Nobody in the audience could have plausibly concluded that she was speaking for the school district or that government was endorsing Christian belief. If the school was worried on this point, it could have made unmistakable disclaimers after reading her text. There is a catch-22, however. By requiring students to submit texts in advance, the schools involve themselves in the editing process, thus inviting judges to rule that the talks are indeed state-sponsored.
Officials relied heavily on the argument that McComb was proselytizing, not just expressing her religious beliefs. One version of her original text, circulating on the Internet, does not seem to be proselytizing at all. Besides, government shouldn’t be in the business of judging the content and appropriateness of religious expression. It should just get out of the way and let valedictorians control their own message.
I think it’s tacky to make anything more than a glancing reference to one’s own faith to a diverse and captive audience at a commencement. On the other hand, I think these speakers have a clear First Amendment right to say what they think is relevant on the big day. The republic won’t fall if an 18-year-old feels the need to attribute school success to Muslim, Christian, Wiccan or vegetarian principles.

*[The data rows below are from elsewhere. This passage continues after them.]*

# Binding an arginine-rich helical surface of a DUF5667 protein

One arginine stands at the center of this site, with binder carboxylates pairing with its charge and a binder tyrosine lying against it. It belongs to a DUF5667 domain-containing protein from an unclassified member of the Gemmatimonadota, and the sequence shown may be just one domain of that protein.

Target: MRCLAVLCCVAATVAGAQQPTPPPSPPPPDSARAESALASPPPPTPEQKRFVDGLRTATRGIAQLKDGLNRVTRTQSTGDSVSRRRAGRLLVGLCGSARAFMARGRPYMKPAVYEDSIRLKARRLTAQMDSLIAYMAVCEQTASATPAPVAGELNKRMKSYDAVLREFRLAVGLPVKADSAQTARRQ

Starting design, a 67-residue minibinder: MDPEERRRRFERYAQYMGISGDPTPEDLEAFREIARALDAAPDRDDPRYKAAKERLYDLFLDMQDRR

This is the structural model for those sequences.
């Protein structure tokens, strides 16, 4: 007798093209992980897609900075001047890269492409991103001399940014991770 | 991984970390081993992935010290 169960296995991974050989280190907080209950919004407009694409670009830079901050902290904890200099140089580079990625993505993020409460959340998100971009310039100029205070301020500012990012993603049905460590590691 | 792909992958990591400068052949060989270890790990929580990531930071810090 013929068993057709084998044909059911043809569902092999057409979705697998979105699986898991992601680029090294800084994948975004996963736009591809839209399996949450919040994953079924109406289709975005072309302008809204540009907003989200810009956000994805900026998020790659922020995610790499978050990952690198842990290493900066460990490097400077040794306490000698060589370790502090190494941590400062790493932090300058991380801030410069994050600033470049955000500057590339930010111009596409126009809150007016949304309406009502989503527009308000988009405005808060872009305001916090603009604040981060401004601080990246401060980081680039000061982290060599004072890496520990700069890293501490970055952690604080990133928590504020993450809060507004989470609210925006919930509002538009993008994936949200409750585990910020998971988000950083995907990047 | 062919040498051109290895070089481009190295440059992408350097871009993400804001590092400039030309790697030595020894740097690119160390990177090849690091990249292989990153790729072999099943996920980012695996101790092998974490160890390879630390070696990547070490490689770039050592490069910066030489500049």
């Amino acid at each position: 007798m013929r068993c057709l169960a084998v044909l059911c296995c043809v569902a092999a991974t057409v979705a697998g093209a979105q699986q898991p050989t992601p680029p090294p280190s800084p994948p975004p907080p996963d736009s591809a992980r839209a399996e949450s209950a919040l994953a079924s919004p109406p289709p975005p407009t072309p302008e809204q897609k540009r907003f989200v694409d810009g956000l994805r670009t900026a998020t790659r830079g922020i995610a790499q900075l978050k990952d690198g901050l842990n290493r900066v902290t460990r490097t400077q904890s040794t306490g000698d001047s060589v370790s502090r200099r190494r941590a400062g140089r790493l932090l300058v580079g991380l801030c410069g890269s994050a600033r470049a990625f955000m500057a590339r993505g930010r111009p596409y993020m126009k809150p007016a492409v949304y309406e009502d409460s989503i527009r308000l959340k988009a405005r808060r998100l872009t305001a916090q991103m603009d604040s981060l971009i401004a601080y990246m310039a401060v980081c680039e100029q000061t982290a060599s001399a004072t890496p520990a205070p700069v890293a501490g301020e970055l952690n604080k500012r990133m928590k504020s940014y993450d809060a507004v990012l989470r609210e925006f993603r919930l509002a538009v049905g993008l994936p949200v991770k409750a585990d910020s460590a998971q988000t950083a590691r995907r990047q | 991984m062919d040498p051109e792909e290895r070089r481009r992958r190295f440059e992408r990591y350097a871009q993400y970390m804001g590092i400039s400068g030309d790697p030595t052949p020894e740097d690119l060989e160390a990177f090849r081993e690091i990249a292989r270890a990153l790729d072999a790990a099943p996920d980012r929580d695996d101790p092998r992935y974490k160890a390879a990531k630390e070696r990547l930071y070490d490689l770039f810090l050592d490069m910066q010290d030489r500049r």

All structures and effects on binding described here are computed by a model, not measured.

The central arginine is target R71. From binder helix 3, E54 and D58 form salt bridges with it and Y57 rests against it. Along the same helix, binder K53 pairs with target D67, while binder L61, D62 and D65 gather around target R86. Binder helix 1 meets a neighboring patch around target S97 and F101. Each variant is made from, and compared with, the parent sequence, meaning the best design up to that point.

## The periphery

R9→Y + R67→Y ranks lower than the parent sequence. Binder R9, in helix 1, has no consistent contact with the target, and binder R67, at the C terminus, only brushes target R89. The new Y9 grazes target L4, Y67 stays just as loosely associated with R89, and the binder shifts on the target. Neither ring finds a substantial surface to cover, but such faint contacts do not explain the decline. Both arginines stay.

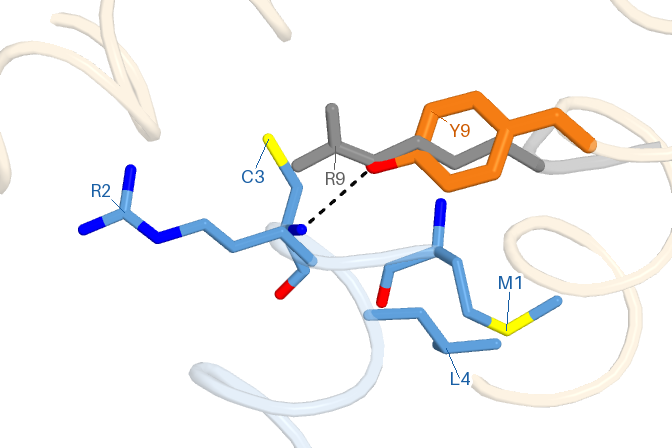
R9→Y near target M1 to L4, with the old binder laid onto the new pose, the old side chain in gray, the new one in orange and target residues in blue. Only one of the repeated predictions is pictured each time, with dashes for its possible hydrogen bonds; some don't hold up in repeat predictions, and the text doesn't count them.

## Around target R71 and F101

One problem here is the great bugaboo of the culture wars: sensitivity. Many people think they have a right never to be annoyed, never to hear anything they disagree with. In one California case, decided against a religion-minded salutatorian, a federal judge wrote that “Forcing a dissenter to make the choice between attending … and participating in a religious practice in which the dissenter does not agree is not constitutionally permissible.” That is one sensitive judge. She thought listening to a student’s speech was like compelling attendance at someone else’s religious service.
Writing in 2001 about another such suit, columnist Cathy Young said: “As applied in this case so far, the First Amendment seems to be less a guarantee of religious freedom than a speech code guaranteeing that no one’s feelings are hurt.”
In the McComb case, the ACLU cites two 9th Circuit decisions. Why not? Both were on the ACLU’s side. But there are two decisions in other circuits that go the other way. It’s surely time for the Supreme Court to decide.